The College Board revised its new Advanced Placement course after Florida governor Ron DeSantis (R.) criticized the curriculum for having woke and inaccurate content.
The College Board released Wednesday the official curriculum for its new high school course in African-American studies, stripped of the controversial critical race theory, "queer experience," and "Black feminism" subject matter that DeSantis slammed earlier this month, the New York Times reported. In a Jan. 12 letter to the College Board, the DeSantis administration rejected the draft curriculum, saying it is "inexplicably contrary to Florida law and significantly lacks educational value."
"In the future, should College Board be willing to come back to the table with lawful, historically accurate content, [the Florida Department of Education] will always be willing to reopen the discussion," the letter stated.

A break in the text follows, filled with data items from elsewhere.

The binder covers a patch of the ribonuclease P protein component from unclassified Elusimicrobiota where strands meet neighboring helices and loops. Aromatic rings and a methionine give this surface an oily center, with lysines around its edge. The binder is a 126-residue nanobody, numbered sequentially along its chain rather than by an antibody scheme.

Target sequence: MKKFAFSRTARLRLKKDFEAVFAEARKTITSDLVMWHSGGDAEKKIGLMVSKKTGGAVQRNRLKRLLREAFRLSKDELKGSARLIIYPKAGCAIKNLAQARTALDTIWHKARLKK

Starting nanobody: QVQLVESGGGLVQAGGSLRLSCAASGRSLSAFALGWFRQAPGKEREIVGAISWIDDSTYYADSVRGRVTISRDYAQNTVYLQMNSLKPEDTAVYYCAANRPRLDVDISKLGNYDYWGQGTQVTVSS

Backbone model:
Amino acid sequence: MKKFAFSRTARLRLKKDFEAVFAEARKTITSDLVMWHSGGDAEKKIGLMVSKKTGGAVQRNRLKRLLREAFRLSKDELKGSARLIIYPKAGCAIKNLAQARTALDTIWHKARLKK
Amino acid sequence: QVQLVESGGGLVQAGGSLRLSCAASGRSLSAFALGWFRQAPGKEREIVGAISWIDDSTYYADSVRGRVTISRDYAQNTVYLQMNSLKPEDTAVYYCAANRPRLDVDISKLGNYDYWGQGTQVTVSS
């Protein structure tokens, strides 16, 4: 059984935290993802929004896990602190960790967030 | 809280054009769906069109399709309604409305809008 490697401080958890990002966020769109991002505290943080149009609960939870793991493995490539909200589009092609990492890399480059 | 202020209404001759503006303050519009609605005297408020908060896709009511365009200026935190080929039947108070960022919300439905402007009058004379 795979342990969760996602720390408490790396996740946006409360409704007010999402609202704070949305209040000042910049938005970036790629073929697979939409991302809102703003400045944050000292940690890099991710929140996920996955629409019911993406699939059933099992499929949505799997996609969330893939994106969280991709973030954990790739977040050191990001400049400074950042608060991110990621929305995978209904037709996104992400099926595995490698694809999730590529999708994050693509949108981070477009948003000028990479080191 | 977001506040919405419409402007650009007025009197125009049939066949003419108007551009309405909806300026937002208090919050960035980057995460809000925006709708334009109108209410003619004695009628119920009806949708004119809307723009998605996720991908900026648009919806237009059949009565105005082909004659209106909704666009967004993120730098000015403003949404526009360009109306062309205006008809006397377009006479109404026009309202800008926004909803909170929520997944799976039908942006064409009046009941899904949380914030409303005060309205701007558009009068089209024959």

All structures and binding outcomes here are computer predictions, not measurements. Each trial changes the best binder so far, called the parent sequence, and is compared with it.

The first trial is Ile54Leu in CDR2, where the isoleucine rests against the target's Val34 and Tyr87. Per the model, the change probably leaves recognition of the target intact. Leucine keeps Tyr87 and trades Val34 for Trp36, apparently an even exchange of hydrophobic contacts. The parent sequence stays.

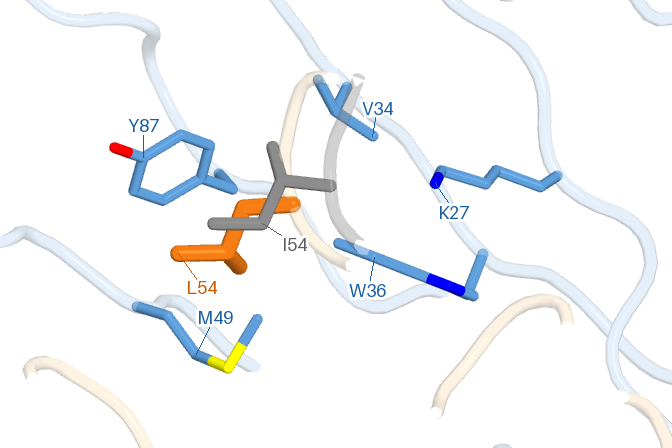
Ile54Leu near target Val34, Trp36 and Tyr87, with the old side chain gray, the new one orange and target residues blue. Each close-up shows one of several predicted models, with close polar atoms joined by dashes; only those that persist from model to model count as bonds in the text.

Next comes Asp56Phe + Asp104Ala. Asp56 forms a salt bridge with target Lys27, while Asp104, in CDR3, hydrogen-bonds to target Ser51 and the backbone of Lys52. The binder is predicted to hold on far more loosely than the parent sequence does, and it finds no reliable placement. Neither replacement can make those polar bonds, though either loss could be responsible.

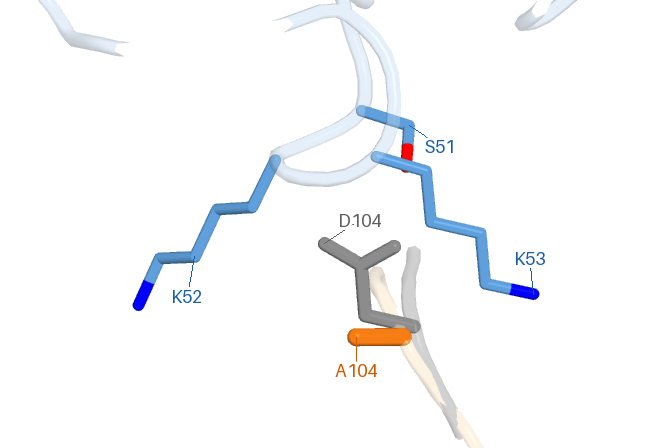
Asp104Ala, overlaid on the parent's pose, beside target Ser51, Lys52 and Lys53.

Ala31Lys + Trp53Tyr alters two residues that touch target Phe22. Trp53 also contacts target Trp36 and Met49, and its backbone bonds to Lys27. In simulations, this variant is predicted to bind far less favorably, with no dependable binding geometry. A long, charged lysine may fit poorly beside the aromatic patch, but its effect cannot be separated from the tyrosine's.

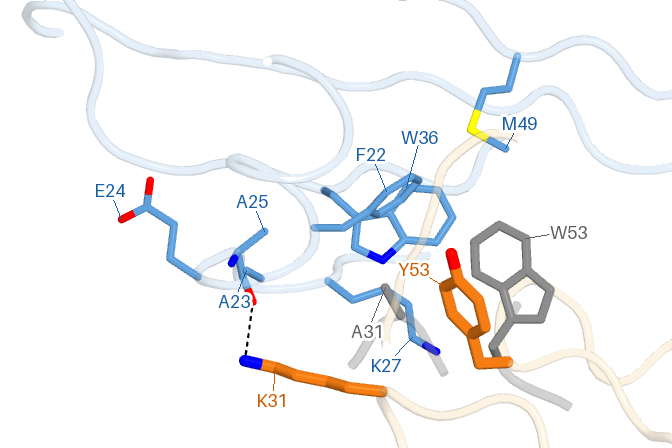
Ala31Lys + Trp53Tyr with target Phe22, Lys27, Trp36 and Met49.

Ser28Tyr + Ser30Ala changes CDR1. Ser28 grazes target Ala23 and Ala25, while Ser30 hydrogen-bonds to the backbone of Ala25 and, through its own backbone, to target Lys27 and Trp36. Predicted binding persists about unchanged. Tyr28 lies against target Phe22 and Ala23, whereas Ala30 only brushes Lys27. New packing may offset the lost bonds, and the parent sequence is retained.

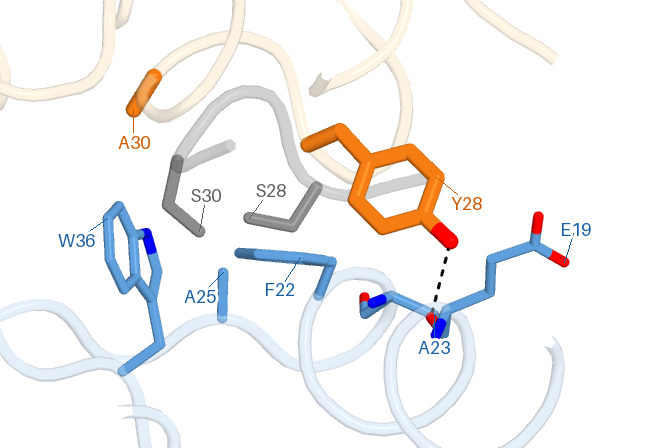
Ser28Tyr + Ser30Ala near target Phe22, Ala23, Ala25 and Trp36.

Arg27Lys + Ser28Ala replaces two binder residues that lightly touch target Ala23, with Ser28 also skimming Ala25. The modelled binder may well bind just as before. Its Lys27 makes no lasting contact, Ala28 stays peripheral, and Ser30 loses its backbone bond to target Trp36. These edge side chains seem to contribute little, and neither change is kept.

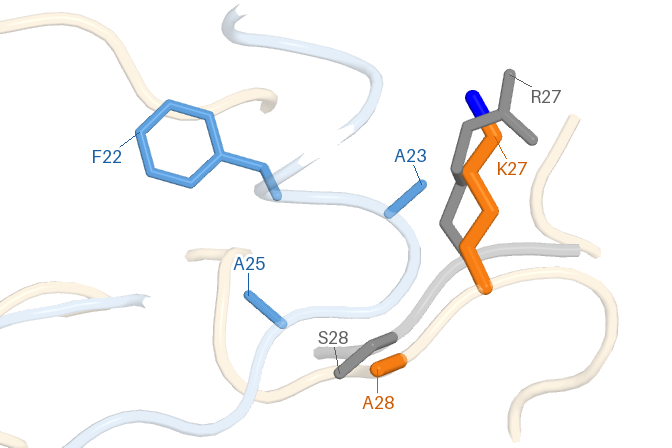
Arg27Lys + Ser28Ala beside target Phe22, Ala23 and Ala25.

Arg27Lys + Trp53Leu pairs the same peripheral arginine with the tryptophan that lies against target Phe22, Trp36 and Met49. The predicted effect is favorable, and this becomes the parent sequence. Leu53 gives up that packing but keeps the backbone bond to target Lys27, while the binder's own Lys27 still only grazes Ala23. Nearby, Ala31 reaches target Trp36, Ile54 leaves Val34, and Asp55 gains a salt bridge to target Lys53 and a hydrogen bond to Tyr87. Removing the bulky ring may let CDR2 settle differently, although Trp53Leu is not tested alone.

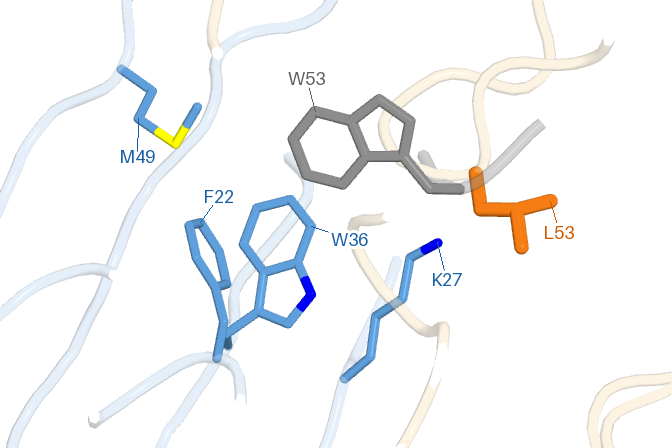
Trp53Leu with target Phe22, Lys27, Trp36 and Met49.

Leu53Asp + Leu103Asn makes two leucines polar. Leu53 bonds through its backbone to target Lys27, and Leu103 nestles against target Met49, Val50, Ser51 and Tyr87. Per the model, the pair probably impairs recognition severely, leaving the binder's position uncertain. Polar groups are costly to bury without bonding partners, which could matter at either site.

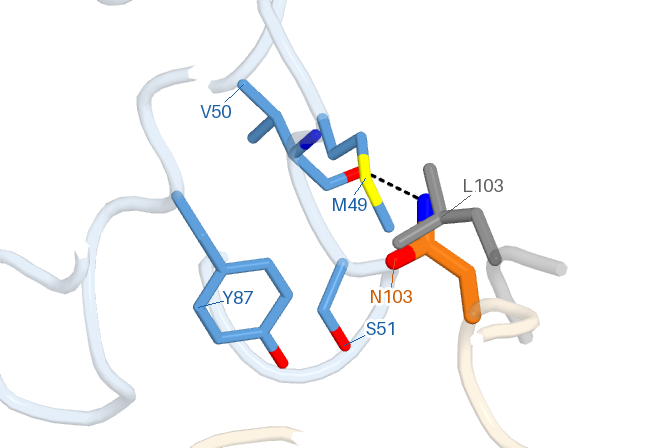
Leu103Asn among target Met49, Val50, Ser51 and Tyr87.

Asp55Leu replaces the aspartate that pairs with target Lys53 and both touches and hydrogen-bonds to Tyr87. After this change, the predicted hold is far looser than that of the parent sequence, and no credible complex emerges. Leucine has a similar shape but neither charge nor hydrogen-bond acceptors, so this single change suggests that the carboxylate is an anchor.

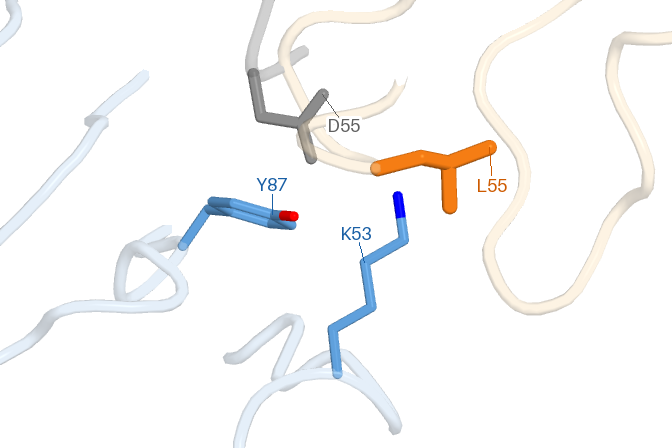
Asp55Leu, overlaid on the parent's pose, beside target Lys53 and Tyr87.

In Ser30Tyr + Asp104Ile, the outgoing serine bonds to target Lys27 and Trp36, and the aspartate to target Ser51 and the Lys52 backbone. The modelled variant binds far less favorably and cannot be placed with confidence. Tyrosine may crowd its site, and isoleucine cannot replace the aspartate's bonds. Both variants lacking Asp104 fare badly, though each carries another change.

The revised curriculum removed the topic of Black Lives Matter as well as other CRT sources, the Times reports:
The College Board purged the names of many Black writers and scholars associated with critical race theory, the queer experience and Black feminism. It ushered out some politically fraught topics, like Black Lives Matter, from the formal curriculum.
And it added something new: "Black conservatism" is now offered as an idea for a research project.
David Coleman, the head of the College Board, defended the revisions, saying they were for "pedagogical reasons, not to bow to political pressure."